> **GOAL OF THE EXERCISE**
Quote the entries below from the line with "Side-chain swaps in" through the line with "Folding the sequences", both ends included, and only those lines.

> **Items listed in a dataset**
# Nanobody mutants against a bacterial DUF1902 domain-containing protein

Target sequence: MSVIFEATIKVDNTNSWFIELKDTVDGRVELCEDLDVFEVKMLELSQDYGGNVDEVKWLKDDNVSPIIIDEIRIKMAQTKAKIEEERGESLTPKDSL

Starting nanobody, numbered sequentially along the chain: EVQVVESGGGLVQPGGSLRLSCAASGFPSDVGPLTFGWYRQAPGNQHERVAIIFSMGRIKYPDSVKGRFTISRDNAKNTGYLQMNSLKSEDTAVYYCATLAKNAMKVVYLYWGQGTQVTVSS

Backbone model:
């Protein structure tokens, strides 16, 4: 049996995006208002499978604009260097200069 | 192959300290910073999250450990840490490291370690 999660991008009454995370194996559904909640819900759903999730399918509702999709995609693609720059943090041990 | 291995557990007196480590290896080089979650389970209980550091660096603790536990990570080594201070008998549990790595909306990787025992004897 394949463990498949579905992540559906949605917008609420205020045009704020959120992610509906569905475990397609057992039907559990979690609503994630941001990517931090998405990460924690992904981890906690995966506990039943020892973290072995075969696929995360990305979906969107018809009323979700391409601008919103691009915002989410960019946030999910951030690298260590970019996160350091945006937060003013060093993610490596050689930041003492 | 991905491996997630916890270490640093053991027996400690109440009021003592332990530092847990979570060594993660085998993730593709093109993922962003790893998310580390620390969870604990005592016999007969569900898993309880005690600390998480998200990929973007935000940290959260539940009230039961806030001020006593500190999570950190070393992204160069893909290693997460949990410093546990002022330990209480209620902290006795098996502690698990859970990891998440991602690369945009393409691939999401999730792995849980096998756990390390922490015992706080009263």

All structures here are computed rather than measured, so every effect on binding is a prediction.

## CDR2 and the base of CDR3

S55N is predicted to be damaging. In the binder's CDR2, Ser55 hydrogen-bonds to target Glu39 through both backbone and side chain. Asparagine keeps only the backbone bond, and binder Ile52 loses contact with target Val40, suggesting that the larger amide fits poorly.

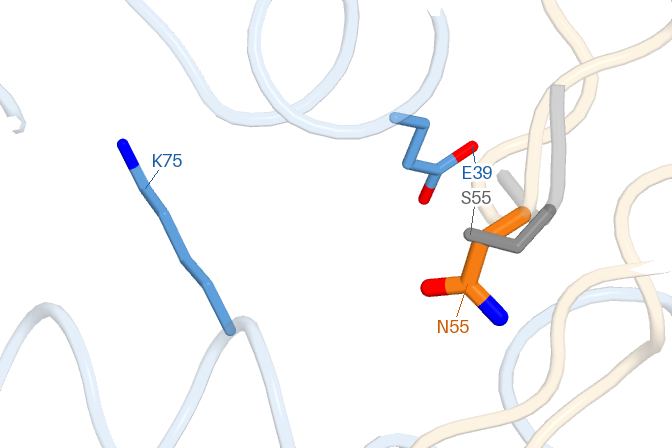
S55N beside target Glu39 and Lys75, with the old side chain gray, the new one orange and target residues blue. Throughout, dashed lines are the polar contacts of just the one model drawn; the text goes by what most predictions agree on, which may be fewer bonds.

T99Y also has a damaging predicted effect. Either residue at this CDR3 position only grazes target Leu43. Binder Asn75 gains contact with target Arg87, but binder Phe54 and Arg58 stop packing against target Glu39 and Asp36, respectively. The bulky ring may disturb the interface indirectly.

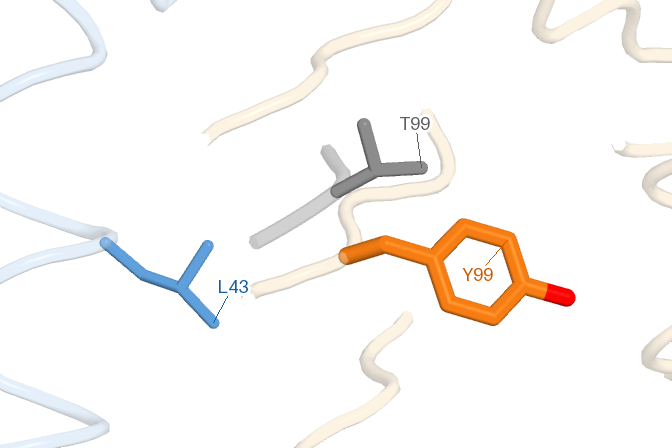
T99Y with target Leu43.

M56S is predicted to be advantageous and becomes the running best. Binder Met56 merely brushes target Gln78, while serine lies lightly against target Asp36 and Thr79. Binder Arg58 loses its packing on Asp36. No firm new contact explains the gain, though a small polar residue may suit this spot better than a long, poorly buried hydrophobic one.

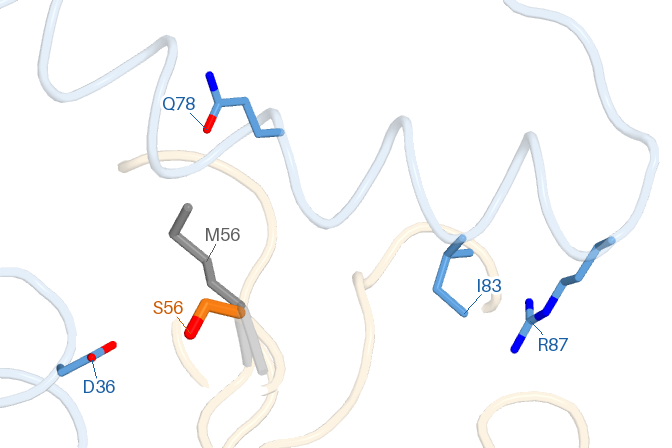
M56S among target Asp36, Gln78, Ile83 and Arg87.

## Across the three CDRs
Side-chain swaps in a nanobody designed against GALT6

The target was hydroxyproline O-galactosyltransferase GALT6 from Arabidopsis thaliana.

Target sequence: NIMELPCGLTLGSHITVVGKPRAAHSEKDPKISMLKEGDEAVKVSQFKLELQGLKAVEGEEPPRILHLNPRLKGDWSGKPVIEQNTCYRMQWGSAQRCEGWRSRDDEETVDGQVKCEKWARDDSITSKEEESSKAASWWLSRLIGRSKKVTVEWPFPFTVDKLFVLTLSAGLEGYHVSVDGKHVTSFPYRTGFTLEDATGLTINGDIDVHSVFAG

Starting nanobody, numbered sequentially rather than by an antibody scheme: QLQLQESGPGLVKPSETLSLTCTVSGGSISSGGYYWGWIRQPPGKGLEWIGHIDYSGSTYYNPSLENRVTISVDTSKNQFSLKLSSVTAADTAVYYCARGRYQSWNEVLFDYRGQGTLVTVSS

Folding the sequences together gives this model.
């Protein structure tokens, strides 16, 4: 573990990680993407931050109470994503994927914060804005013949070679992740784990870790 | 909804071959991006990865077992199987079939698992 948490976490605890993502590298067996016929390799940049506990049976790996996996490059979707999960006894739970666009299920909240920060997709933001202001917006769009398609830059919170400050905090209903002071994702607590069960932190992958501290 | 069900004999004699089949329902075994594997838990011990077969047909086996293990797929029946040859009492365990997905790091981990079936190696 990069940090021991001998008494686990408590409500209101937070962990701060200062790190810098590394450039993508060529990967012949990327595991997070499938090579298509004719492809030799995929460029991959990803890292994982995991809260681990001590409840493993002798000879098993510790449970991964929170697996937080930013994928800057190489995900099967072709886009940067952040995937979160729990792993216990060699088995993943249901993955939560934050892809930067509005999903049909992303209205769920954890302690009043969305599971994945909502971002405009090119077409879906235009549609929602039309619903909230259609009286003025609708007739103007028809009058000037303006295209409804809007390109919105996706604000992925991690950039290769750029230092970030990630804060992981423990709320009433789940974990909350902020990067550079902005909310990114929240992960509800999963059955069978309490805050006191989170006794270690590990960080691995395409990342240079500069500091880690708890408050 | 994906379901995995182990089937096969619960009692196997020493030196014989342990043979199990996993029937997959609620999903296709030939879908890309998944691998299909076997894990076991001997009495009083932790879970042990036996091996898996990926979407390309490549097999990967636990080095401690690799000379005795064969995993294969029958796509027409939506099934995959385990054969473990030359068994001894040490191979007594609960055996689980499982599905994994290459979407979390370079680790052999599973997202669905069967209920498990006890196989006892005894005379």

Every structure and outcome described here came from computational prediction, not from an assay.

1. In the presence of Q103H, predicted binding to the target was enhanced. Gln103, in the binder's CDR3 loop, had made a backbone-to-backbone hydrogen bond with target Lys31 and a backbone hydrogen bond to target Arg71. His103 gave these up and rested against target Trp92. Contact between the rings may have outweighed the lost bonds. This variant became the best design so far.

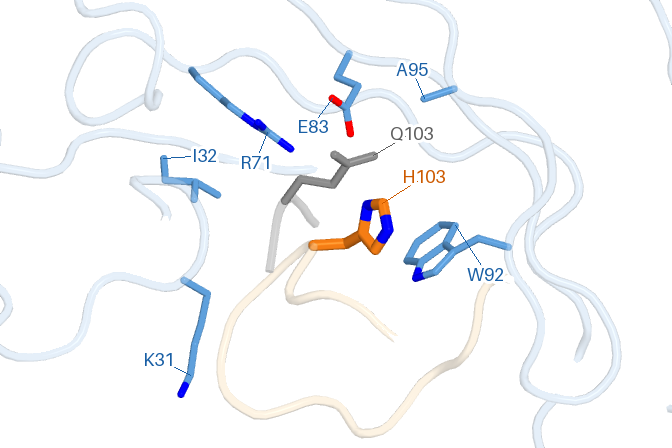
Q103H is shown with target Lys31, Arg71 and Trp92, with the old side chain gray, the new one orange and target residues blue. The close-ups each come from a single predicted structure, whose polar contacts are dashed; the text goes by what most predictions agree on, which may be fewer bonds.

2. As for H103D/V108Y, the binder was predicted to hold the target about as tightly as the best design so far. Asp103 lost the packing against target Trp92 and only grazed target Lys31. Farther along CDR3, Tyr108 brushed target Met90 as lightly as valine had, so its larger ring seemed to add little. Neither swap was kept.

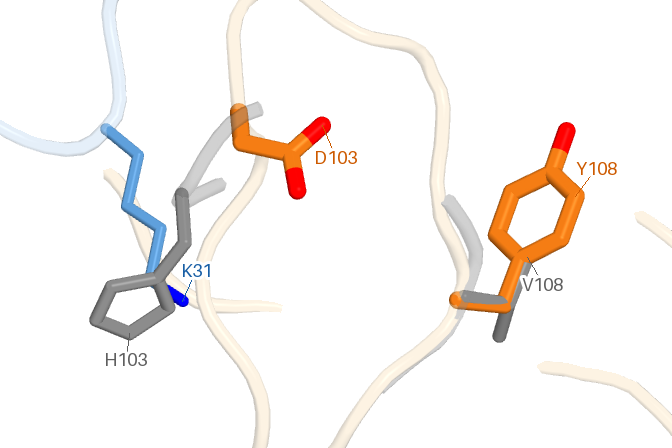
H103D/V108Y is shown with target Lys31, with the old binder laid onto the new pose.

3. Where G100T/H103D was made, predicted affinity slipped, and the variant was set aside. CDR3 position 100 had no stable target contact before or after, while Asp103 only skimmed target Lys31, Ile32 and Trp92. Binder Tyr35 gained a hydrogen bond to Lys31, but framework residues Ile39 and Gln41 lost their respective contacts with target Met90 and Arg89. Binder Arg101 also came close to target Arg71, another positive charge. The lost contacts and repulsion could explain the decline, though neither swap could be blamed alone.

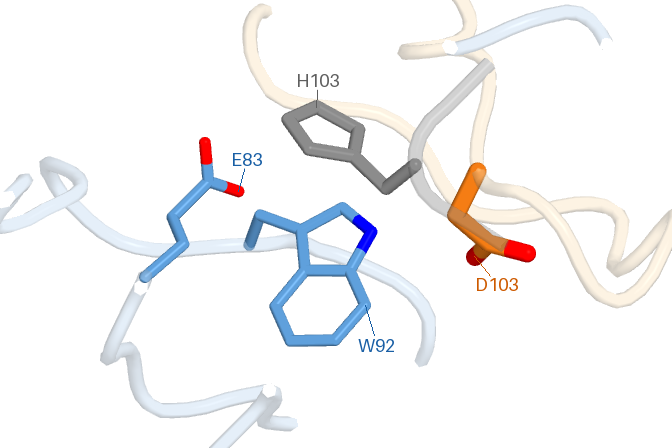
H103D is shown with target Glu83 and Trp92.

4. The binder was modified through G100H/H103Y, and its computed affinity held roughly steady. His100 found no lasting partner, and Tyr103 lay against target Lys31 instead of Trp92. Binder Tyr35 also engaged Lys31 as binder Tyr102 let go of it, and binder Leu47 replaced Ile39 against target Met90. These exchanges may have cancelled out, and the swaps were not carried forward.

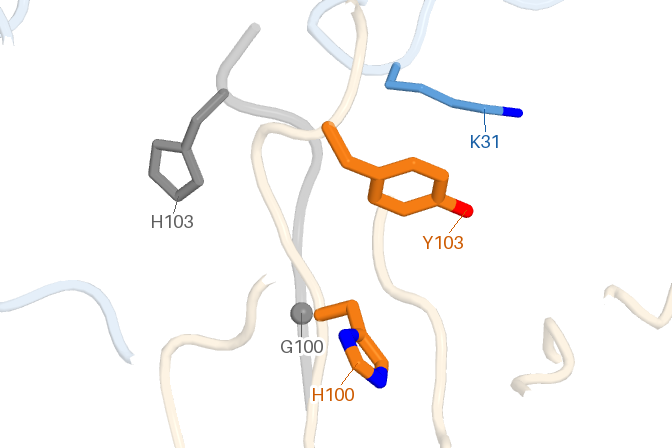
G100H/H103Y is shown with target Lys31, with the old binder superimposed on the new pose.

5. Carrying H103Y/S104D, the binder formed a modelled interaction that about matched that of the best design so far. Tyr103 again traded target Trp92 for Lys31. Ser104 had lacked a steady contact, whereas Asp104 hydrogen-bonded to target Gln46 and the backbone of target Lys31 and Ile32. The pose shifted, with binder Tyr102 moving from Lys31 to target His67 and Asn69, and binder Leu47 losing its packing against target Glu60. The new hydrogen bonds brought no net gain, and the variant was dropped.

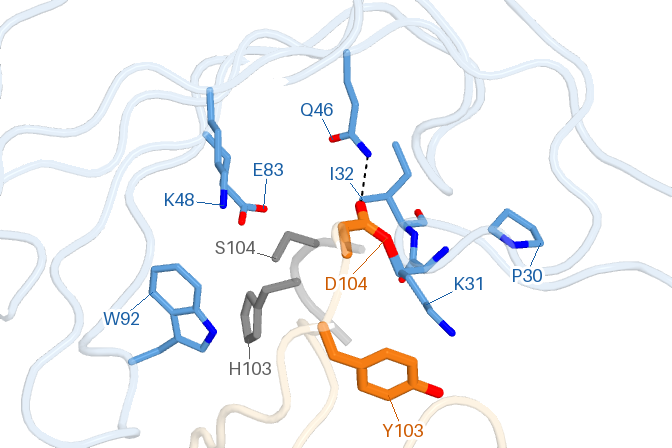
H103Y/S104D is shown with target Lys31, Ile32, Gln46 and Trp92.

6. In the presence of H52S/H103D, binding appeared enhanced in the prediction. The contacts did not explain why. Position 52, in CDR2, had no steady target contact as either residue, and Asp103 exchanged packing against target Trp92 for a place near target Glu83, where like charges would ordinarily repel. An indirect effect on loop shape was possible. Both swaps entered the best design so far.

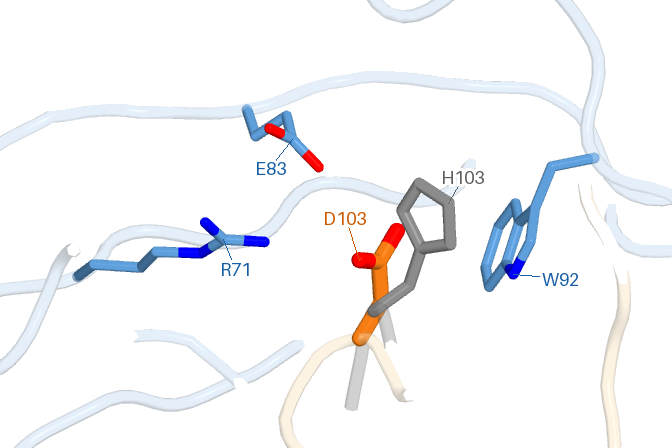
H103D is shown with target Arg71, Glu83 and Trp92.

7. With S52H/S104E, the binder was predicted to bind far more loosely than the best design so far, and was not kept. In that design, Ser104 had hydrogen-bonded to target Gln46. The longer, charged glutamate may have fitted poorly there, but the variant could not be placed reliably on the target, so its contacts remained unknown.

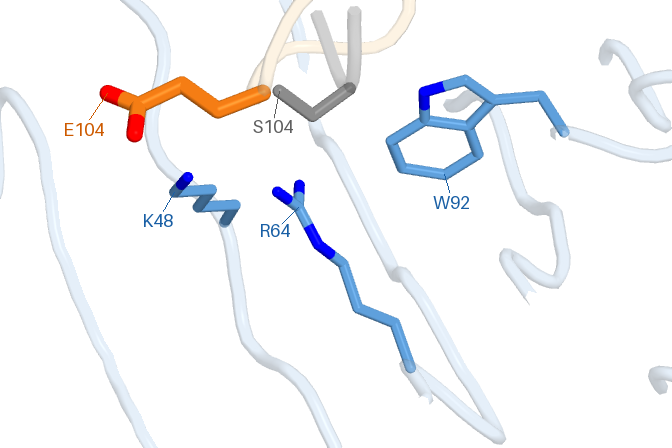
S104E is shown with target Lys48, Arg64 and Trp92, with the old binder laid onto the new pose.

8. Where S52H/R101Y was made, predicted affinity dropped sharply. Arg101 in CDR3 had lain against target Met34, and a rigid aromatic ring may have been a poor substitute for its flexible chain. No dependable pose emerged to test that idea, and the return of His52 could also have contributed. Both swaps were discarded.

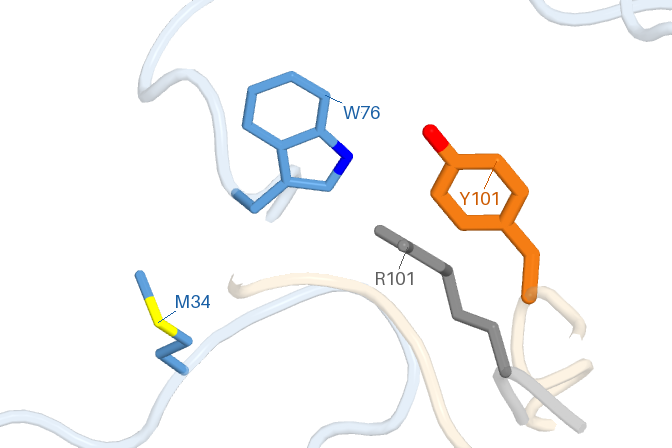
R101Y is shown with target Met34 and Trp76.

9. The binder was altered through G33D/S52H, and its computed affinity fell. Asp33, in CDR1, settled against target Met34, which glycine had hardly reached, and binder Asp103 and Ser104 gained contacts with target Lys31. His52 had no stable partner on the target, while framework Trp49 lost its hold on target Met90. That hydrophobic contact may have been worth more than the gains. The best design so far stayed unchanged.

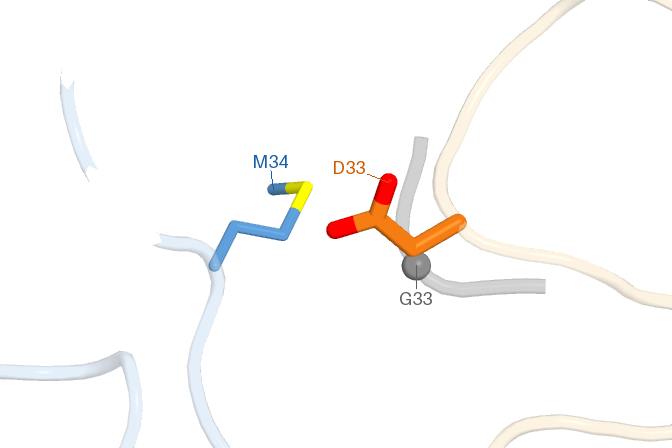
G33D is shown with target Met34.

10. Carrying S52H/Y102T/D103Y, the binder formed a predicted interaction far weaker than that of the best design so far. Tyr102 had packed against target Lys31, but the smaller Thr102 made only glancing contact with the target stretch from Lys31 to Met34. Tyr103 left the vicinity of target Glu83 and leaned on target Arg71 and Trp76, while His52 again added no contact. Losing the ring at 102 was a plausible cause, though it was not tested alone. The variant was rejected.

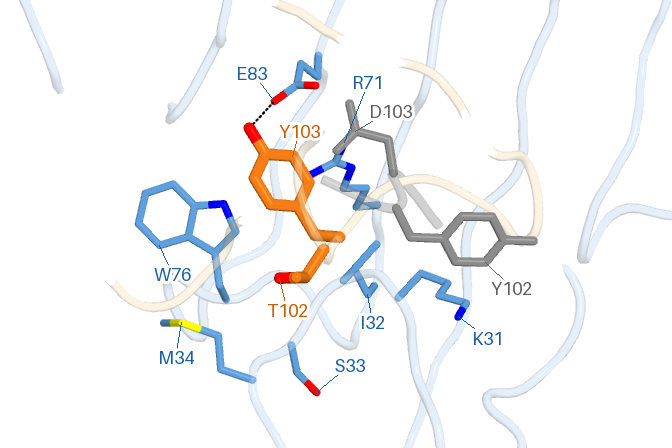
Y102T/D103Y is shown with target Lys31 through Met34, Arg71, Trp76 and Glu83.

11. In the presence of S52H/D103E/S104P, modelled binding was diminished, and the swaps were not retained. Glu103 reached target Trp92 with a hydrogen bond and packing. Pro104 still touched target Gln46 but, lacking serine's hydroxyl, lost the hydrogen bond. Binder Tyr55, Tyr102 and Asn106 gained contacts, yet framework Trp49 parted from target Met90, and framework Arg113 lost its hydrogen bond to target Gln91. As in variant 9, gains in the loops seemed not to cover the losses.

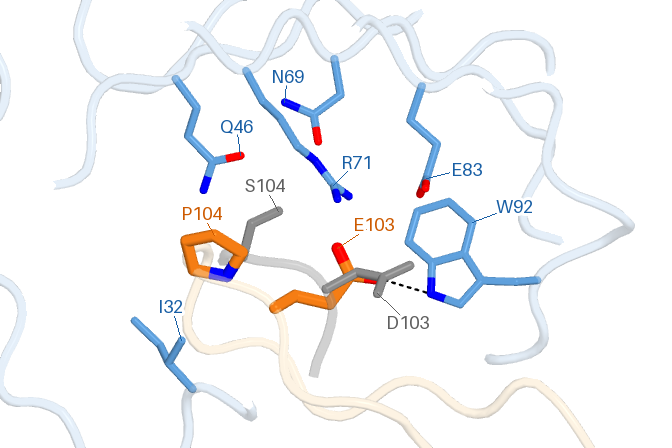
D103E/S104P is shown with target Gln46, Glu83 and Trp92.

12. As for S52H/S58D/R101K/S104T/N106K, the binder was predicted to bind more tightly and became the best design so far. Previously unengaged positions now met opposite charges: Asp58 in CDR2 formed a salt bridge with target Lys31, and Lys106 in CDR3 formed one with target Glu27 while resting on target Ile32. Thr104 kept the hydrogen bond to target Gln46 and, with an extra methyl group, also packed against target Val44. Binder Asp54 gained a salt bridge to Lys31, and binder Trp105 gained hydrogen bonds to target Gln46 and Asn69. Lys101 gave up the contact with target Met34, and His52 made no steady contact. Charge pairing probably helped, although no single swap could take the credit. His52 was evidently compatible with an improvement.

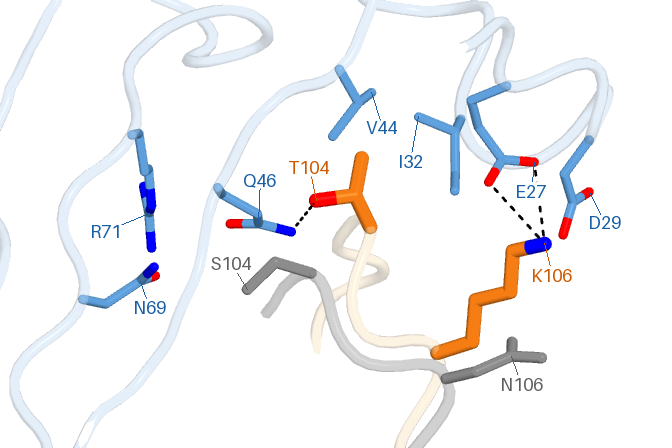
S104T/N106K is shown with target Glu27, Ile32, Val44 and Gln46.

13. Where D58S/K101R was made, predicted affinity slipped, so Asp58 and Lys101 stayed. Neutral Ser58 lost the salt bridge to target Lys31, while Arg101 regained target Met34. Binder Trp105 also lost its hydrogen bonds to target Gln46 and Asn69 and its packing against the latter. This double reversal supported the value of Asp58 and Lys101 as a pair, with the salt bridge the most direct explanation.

> **TASK ANSWER**
Side-chain swaps in a nanobody designed against GALT6

The target was hydroxyproline O-galactosyltransferase GALT6 from Arabidopsis thaliana.

Target sequence: NIMELPCGLTLGSHITVVGKPRAAHSEKDPKISMLKEGDEAVKVSQFKLELQGLKAVEGEEPPRILHLNPRLKGDWSGKPVIEQNTCYRMQWGSAQRCEGWRSRDDEETVDGQVKCEKWARDDSITSKEEESSKAASWWLSRLIGRSKKVTVEWPFPFTVDKLFVLTLSAGLEGYHVSVDGKHVTSFPYRTGFTLEDATGLTINGDIDVHSVFAG

Starting nanobody, numbered sequentially rather than by an antibody scheme: QLQLQESGPGLVKPSETLSLTCTVSGGSISSGGYYWGWIRQPPGKGLEWIGHIDYSGSTYYNPSLENRVTISVDTSKNQFSLKLSSVTAADTAVYYCARGRYQSWNEVLFDYRGQGTLVTVSS

Folding the sequences together gives this model.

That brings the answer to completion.